The digital special effects are top-notch, from the explosions and planetary travel to the more intense work like main characters Groot and Rocket. There are probably only a few scenes that don’t feature any kind of special effects, and the rest of the film makes up for it with the wonders on the screen. I was actually more impressed with the wide array of special effects makeup, all of which doesn’t look hokey at all. Characters like Ronan, Nebula and Yundu are fully realized through extensive makeup and prosthetics and other little touches like colored contact lenses and attached mechanical pieces. As a huge fan of makeup effects and the TV show Face Off, this movie was like all of the best techniques brought into one production. The range goes from the simple red skin coloring for Quill’s temporary female companion Bereet (Melia Kreiling) to the more elaborate work in my favorite makeup of the film for The Broker (Christopher Fairbank). This combination of prosthetics, coloring and dental work allows Fairbank to create a memorable character despite all of the extensive pieces.
When I first saw the trailer, I had great hope that the music that was so prominent would carry over to the actual movie. It certainly does, and music is not just slapped onto the scenes. Quill prizes a gift from his mother of a Sony Walkman and a cassette tape labeled “AWESOME MIX VOL. 1” that includes songs from the ‘70s, notably the featured “Hooked on a Feeling” by Blue Swede. The soundtrack is a collection of all of the songs from the film in a CD case that looks like Quill’s tape, so if you like Quill’s mixtape, you can get it for yourself. Gunn will hopefully merge popular music with the scenes as seamlessly in the sequel.
If I have any complaint, it would be that events like explosions and crashes don’t affect characters like they should.

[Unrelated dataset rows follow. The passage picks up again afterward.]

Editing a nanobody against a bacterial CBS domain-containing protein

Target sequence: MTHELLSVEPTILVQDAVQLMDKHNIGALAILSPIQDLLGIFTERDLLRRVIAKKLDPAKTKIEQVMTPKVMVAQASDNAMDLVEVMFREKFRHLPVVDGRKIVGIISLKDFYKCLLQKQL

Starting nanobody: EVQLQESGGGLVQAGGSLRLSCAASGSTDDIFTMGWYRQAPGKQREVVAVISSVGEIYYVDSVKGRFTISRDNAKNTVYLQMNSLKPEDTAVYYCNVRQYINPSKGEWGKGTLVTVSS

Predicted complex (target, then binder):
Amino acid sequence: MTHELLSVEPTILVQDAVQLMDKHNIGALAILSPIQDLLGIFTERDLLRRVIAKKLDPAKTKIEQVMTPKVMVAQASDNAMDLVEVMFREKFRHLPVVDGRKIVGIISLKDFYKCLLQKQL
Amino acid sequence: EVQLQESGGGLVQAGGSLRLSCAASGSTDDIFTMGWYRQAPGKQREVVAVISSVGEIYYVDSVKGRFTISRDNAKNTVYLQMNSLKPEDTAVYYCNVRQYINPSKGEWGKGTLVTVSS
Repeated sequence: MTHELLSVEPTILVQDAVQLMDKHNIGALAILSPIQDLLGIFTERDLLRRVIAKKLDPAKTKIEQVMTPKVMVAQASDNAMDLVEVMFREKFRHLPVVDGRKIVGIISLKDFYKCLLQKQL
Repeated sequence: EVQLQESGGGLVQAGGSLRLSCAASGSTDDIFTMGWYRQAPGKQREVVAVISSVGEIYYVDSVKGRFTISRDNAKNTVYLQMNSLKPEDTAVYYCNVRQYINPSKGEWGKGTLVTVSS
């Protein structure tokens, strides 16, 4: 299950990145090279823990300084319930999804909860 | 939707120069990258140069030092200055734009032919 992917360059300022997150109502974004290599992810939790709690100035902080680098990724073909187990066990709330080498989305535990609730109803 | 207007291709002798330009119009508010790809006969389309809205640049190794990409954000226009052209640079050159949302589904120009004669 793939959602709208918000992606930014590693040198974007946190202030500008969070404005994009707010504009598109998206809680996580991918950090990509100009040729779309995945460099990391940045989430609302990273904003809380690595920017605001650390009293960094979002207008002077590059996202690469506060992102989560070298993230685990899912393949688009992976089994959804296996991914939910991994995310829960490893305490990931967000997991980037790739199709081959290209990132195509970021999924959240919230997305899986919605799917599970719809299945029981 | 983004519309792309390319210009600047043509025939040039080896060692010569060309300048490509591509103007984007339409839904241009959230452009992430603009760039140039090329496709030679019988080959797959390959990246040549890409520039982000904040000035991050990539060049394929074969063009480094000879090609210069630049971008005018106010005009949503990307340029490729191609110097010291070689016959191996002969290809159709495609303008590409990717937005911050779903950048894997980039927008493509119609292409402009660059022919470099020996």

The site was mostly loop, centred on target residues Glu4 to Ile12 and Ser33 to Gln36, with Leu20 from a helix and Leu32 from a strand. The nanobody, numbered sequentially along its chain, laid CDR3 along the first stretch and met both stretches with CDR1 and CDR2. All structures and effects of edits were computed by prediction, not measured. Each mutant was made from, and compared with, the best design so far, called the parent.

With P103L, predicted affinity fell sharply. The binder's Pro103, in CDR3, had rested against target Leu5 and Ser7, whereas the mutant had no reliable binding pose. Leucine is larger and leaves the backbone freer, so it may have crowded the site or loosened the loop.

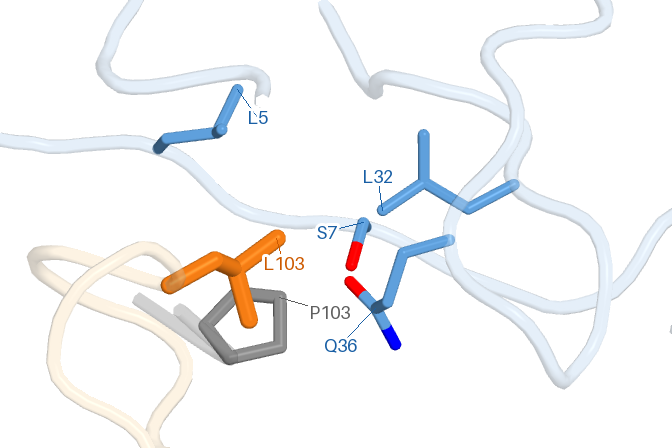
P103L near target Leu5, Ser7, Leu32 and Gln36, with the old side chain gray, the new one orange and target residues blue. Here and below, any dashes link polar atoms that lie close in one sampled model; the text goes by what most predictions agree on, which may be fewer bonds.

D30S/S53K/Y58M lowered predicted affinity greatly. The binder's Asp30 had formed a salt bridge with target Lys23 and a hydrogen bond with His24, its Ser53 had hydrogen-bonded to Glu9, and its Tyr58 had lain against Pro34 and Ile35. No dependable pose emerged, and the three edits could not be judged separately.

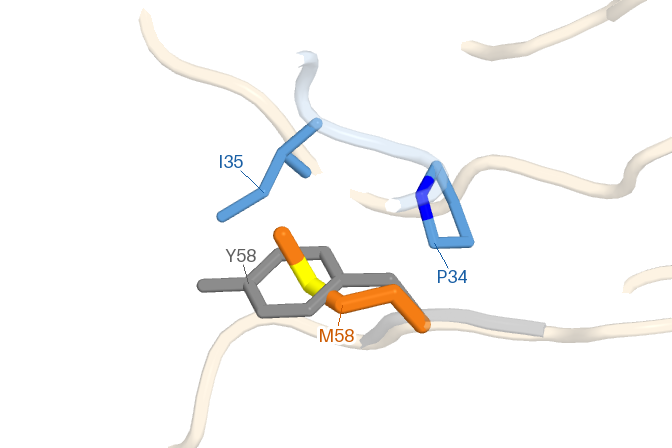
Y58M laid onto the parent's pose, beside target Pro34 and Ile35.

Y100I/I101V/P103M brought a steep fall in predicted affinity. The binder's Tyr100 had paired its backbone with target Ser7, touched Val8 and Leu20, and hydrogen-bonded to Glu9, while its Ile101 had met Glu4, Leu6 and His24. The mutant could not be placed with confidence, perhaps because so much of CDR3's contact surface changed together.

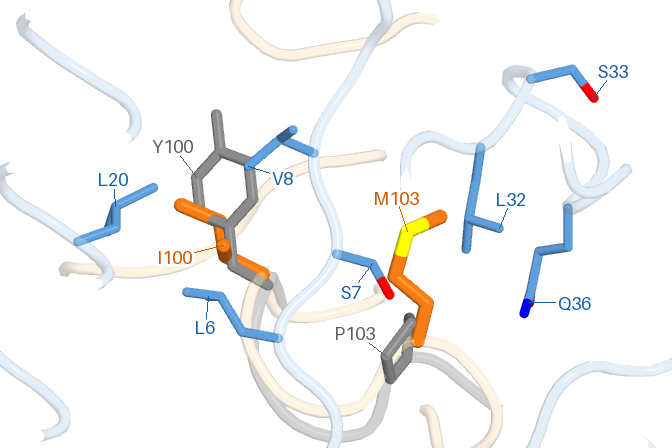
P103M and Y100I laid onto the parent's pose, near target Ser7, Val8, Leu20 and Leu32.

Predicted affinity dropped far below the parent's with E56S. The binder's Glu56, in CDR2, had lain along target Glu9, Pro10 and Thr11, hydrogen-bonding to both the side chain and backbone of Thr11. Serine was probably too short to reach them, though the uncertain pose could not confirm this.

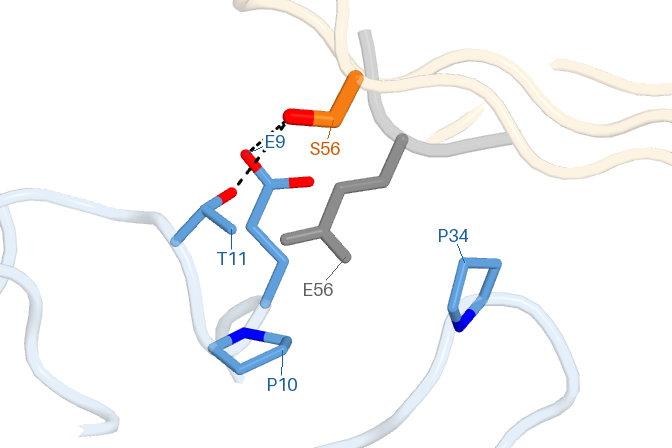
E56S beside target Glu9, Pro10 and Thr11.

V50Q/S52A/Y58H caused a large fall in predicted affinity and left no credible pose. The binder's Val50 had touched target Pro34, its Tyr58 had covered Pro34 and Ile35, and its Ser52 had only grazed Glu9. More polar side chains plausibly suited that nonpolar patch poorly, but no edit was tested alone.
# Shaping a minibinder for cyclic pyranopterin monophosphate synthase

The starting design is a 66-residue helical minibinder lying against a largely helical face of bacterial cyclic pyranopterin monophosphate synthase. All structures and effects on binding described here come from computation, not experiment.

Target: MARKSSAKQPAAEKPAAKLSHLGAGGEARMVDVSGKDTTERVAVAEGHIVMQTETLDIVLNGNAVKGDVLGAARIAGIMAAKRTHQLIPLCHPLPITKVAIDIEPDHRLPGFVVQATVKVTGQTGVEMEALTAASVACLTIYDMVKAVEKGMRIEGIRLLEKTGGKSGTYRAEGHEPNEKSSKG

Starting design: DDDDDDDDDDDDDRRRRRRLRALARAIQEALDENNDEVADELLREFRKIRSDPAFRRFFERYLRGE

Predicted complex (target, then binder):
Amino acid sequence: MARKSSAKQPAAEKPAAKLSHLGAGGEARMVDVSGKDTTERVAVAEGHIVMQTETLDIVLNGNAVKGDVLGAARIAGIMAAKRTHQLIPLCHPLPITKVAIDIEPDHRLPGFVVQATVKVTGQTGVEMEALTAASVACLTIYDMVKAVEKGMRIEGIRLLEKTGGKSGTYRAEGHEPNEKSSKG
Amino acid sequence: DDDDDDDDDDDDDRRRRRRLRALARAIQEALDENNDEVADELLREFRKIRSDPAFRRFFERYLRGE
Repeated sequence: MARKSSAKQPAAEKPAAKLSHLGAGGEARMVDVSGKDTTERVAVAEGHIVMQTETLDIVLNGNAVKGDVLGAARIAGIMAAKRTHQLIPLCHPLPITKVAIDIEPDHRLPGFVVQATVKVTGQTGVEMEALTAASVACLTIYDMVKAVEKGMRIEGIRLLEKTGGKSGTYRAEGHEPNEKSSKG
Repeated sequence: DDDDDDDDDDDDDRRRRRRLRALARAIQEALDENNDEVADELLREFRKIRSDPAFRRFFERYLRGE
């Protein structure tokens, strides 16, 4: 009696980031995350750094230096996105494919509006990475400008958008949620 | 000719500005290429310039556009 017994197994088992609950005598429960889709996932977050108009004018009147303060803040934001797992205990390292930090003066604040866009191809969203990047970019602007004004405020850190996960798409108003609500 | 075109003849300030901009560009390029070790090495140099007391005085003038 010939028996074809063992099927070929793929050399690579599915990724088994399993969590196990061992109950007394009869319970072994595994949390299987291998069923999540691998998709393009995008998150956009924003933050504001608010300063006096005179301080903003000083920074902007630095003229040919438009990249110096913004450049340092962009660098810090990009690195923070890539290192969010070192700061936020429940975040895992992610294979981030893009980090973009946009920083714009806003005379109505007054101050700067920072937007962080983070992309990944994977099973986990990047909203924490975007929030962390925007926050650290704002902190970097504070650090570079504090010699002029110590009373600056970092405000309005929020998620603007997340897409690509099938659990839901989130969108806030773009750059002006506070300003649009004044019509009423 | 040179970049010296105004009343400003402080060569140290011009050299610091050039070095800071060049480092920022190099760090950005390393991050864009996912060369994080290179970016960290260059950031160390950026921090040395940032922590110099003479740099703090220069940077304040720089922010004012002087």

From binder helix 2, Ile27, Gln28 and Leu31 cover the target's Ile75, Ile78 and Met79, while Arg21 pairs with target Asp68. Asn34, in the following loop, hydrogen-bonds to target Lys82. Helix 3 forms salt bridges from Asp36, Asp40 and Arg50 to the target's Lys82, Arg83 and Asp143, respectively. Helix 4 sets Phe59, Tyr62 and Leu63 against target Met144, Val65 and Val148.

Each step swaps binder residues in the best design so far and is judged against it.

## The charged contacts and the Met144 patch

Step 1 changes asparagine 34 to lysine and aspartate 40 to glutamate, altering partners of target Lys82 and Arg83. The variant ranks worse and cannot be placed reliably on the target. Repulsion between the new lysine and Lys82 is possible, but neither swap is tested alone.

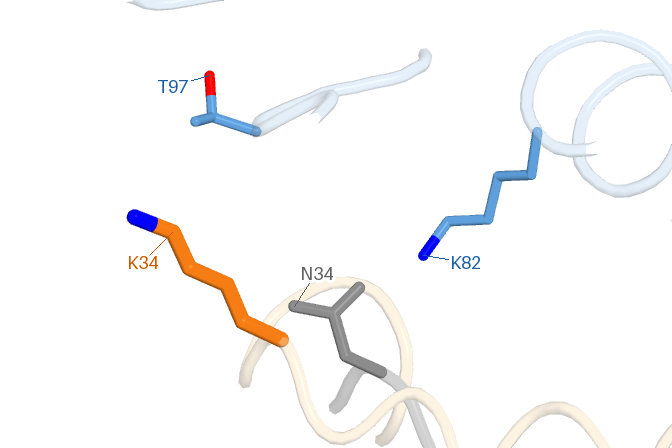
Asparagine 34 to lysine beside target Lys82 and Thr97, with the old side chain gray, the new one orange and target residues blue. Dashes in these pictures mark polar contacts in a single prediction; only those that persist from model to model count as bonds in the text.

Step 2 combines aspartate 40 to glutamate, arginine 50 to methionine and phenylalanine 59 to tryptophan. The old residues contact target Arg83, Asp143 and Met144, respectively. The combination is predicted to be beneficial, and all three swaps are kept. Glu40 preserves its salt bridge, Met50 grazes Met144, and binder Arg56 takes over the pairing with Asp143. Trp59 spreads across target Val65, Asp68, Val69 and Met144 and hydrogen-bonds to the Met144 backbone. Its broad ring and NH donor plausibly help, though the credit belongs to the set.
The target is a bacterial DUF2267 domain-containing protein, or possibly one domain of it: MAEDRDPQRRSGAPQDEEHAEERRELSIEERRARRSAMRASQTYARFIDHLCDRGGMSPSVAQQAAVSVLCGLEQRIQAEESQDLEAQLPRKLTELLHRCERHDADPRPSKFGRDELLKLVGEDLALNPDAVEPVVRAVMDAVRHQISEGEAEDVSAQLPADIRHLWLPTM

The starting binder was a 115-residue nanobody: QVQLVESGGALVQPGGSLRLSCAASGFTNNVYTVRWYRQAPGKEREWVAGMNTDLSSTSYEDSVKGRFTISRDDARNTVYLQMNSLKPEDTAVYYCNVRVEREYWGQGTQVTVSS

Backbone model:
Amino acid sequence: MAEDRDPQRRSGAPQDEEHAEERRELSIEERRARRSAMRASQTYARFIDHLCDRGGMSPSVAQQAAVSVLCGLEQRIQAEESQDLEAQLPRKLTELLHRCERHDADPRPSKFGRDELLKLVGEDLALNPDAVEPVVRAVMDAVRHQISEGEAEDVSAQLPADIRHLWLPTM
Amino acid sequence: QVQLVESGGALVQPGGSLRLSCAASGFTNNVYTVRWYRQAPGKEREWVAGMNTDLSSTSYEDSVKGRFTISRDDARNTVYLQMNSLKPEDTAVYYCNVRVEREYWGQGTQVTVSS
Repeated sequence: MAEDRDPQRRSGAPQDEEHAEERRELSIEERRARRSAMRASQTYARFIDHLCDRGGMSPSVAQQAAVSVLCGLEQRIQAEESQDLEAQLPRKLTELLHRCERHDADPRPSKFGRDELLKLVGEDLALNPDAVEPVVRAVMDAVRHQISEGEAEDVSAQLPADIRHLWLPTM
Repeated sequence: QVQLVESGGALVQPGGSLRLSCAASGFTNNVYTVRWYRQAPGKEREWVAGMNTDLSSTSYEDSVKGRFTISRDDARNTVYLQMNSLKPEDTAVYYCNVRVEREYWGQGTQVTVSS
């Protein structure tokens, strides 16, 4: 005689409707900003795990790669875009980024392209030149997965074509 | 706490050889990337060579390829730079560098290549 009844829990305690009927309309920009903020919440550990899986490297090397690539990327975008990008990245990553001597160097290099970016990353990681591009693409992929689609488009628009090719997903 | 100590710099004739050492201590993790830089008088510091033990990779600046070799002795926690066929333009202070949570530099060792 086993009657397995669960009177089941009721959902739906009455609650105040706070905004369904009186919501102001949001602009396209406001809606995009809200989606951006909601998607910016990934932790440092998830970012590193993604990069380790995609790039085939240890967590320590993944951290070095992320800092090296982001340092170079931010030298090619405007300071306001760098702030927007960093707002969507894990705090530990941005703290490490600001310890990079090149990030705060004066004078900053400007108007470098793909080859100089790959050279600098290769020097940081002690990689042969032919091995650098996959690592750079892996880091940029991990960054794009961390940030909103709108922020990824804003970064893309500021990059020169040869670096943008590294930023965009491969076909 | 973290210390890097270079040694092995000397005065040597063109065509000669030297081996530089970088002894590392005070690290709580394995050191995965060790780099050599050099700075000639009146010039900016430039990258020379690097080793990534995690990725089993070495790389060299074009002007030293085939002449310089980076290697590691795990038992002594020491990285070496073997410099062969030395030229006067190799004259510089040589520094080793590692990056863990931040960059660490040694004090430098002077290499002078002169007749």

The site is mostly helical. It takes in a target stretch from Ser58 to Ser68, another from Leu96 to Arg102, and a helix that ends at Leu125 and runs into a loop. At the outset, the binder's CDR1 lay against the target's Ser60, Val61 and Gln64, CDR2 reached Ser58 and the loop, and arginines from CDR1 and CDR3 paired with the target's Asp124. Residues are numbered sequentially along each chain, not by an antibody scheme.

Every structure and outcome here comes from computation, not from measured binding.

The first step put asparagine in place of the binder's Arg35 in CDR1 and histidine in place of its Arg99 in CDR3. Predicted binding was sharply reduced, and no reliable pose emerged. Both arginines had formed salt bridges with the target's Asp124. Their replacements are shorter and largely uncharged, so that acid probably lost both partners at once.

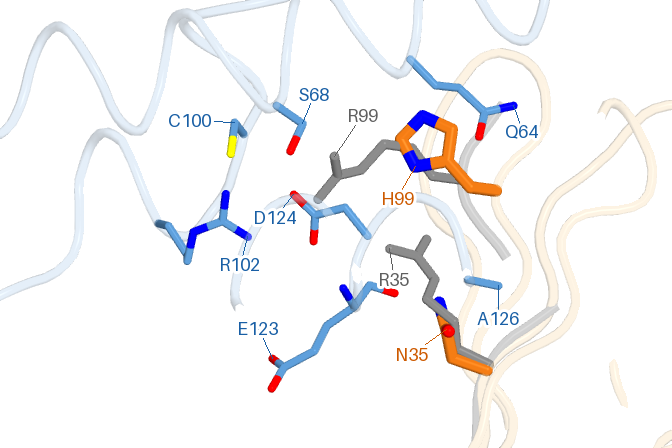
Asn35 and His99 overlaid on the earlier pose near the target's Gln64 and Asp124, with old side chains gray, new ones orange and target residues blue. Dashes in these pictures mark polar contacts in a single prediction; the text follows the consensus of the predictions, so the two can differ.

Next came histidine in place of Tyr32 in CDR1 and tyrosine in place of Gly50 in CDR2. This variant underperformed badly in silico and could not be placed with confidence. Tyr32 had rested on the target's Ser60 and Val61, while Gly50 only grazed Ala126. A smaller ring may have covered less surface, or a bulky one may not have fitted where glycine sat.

Some of the damage and punches should knock out or kill people, yet they manage to bounce back scene after scene. Sure, it’s a superhero movie that requires me to suspend belief for most of the running time, but even fudged physics has its limits. I left the theater with a big smile on my face, as did most of the people that I watched file out. Par for the course of these films, there are two extra scenes during and after the credits that will continue that feeling of joy. Guardians of the Galaxy caught me off guard and brought to the screen all of the elements of the best comic books that make them fun and addictive. Move over a little, Avengers. There’s plenty of room in the Marvel universe for another powerhouse superhero team.